对于williamhill官网的韩国籍华裔志愿者沈智云来说,北京冬奥会开幕式终身难忘。2月4日的早晨,刚吃过早饭,他就感觉肚子不舒服,早饭也全吐了出来。但他没有放弃,仍然坚守在岗位上。他想,自己一路参加了这么多次培训,好不容易来到“鸟巢”,如果半途而废,那就太可惜了。
组员们帮助他联系医务室,轮班的时候会让他多休息一会儿,还安慰他“不要有心理负担,不要觉得自己生病会给组里拉后腿”。沈智云特别感动,“也许他们只能提供一些精神上的鼓励,但是我很满足。”
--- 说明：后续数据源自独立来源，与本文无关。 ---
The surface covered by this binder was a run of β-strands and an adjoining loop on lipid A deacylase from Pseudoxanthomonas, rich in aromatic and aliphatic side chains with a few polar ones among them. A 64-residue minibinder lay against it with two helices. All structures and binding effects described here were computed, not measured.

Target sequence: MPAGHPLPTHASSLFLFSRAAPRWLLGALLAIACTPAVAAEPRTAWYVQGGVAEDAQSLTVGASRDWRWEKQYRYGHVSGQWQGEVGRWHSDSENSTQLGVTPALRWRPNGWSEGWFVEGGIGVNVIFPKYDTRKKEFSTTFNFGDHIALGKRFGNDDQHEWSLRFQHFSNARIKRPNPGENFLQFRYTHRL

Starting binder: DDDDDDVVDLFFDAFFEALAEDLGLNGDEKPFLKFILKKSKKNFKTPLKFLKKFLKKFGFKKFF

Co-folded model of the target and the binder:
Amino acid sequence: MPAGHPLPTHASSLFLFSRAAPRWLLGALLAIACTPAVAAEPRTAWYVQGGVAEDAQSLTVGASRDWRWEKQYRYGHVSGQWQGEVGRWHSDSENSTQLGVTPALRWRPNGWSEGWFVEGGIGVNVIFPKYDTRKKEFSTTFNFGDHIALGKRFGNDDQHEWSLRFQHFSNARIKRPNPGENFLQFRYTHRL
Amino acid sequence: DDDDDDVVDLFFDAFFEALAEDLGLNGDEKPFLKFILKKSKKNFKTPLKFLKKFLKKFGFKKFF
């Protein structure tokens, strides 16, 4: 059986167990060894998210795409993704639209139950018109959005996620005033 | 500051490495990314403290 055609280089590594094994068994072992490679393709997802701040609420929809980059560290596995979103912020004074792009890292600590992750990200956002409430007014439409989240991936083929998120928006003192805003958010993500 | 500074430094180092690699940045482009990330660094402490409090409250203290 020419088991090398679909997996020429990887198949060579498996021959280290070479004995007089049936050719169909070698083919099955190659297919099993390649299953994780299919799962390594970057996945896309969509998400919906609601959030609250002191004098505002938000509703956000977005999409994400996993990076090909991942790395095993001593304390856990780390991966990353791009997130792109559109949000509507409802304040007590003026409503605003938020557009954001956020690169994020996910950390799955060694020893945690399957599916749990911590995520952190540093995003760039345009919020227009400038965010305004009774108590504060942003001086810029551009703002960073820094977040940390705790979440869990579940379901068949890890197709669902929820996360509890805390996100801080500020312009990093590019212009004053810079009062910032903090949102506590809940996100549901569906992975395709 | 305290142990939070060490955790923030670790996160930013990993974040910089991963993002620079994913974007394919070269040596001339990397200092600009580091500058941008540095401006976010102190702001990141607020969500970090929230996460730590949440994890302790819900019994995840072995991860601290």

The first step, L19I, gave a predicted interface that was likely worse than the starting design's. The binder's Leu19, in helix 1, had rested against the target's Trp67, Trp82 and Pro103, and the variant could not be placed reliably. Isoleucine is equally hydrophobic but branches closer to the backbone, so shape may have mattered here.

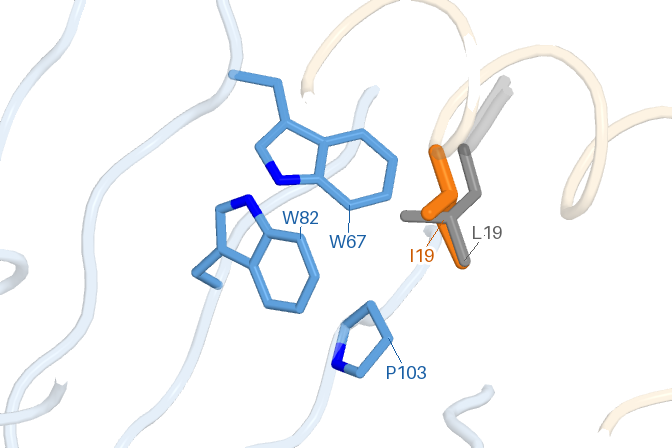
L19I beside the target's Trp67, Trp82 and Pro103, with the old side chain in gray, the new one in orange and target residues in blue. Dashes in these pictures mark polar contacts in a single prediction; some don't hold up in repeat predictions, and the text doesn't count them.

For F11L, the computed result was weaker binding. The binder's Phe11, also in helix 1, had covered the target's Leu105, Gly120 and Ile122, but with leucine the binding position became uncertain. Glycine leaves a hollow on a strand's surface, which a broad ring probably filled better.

站在岗位上,他尽量把自己捂得厚一点,不要着凉。他看见现场灯光暗下来,舒缓的音乐响起,观众们打开手机的闪光灯,“场景特别美。”尽管摄像机一扫而过,甚至没有志愿者们的镜头,但他体会到了那种所有人合力完成这一场演出的感觉,“很难忘。”
郑相姬记得,冬残奥会开幕式的时候,有一部分观众是城市志愿者。平时,城市志愿者们分散在城市的各个角落,按照比赛需要,从事一些引导和疏散工作。他们相互不认识,也从来没见过,但这一刻,所有人都被统一的天蓝色和白色相间的志愿者服装“连接”了起来,仿佛相熟的朋友。离场的时候,大家互相说着“辛苦了”“晚安”。
“我们是第一次见面,可能也是最后一次见面。但见面的时候,自然地有了一种惺惺相惜之感。”回想起那个画面,郑相姬还是觉得感慨。
郑相姬说,自己从小就跟着爸爸妈妈去各地做志愿服务,长大以后,她把这件事当作了理所当然。报名做冬奥会志愿者的初衷,是“帮助别人”,“不一定是以一个‘主办方’志愿者的身份去帮助他们,更多的是以一个‘奥林匹克’志愿者的身份去提供帮助。”
因为疫情,郑相姬已经两年没有见过身在韩国的爸爸了,彼此都很想念。她本打算这个寒假回韩国和爸爸见面,但参加了奥运会志愿者服务,她就没有时间回去了。“后来我跟我爸爸讨论,我爸爸觉得,以后还有见面机会,但错过这一次奥运会,下一次不知道在哪里。他说,你去帮助别人吧。”